On September 29, we met with our realtor. The house went on the market on October 9 and by the following Monday, we had seven offers on the house. I knew at this point that God was in control and he would take care of us now that we surrendered ourselves to His will, again which is not easy for me to do. Now, I am not going sugarcoat it for you – it was stressful! Moving stinks. It is hard work. Although the Director of Student Life position at the University of Mary seemed to be moving forward, I knew it was not a certainty but was hoping that something would come from it. It was also a big leap of faith moving without a job, but at this point, we were out of options and believed that Jesus was taking care of us.
By the last week of October, we were living in Rapid City, SD. Our house in Arizona closed within weeks. All of our belongings minus our clothes and a few small items were in storage. We had done something I never thought we would do, and still, I was at peace with the move, however, the stress of not having stable work was still weighing heavily on my shoulders. Unfortunately, everyone in the house knew how I was feeling because I really can’t disguise my frustrations.
On November 16, I was invited to an in-person interview at the University of Mary for the Director of Student Life. It was an all-day affair where I met with numerous people in student life, eventually interviewing with the Executive Vice-President and President. In the end, although I was 1 of 2 finalists out of over 50 candidates, they chose the other candidate.
On December 2, the President and Executive Vice-President of the University of Mary called me to propose a completely new position. The dialogue was rather humorous since the position is outside of my wheelhouse although I do have some of the experience they are seeking. After two more interviews, the final one being in-person with my soon-to-be supervisor, I was offered the position on December 11.
After nine months of unemployment and just over two years of looking for a new job, I am happy to announce that I am the new Director of Mission and Hospitality in Dining Services at the University of Mary in Bismarck, ND. My position is a brand-new position that has certain objectives including the enhancement and development of Catholic culture in the multiple dining options at the university. My first day is January 4, 2021.

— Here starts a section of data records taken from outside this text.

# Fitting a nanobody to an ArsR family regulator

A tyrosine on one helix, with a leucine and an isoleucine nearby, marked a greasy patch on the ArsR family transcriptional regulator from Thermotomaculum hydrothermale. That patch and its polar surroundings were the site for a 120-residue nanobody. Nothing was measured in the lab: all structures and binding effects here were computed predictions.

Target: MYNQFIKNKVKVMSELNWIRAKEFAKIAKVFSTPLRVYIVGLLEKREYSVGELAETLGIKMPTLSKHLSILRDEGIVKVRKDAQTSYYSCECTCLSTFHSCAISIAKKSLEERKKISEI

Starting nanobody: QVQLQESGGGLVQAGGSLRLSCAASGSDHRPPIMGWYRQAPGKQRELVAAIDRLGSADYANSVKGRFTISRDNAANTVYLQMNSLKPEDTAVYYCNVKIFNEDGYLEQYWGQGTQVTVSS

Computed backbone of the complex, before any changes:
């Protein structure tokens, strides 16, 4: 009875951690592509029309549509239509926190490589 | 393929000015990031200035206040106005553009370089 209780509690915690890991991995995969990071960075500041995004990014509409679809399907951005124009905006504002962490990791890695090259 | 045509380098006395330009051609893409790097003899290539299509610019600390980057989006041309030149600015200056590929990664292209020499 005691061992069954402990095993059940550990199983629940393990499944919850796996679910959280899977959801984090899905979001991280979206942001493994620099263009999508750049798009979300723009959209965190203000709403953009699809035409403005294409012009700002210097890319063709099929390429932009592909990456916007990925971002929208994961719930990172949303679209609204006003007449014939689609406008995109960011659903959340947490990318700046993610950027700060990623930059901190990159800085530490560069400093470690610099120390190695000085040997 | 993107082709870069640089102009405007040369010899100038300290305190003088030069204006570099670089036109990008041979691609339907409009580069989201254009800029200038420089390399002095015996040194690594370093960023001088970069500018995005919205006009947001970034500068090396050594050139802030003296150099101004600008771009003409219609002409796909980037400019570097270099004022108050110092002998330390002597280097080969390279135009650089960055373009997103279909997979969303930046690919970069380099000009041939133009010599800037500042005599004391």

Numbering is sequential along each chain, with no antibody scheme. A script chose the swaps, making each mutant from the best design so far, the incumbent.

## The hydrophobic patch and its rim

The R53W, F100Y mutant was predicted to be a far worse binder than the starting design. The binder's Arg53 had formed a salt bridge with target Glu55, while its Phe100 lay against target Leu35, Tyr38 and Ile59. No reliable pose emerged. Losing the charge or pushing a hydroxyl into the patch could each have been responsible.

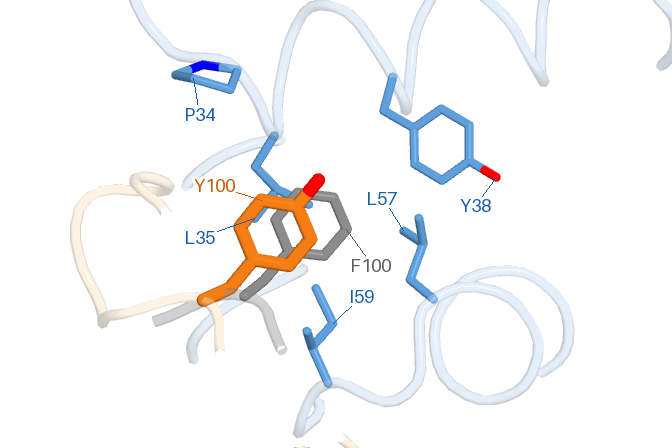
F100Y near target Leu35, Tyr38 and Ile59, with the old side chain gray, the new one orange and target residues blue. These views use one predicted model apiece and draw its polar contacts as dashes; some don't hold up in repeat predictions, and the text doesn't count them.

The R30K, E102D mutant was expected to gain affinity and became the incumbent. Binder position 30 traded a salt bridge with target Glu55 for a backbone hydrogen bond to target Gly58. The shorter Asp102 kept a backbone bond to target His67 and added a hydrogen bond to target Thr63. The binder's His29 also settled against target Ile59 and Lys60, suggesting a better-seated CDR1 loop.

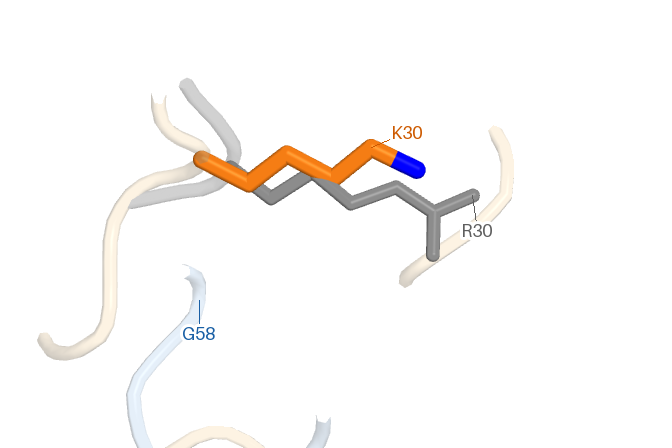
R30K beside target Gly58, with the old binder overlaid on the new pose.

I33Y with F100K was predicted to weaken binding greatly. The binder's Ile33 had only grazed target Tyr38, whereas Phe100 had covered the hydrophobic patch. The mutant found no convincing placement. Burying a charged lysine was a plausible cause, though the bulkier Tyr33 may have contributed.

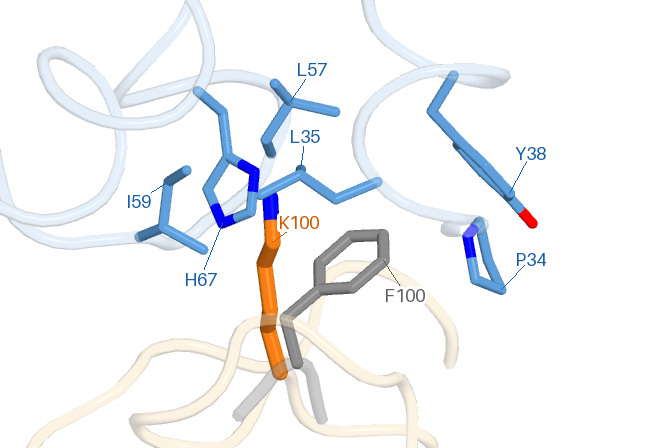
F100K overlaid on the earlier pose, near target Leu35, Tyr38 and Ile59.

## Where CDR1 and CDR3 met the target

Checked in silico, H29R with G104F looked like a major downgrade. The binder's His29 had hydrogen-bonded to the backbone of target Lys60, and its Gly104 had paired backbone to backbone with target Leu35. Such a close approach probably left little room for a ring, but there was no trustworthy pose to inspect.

The lesson of this whole experience for me is faith and trust. It was through concentrated prayer and surrendering to God’s will that we were able to do the things we did so quickly. Like Our Lady at the Annunciation, we were open to God’s will and surrendered ourselves to it without questioning it. We sought some clarification as she did, but were always at peace with the idea and know the eventual outcome has come to fruition – The flight into the Dakotas. Like the Holy Family fleeing into Egypt, we too will experience life that is new, exciting, and at times foreign. The one thing that encourages me is the strong Catholic culture that resides in this Upper Midwest city.
Thank you to all my family members on both sides of the family, all of our friends, and many of my readers and followers who prayed for us during this difficult time. Your prayers and words of encouragement got me through so much of my daily despair and suffering.
Please pray for our transition to Bismarck, my first days of work, and for us to find a new home that will be suitable for our growing family to live in.
I leave you with the words of the Surrender Novena; words we pray every night –
O Jesus, I surrender myself to You, take care of everything!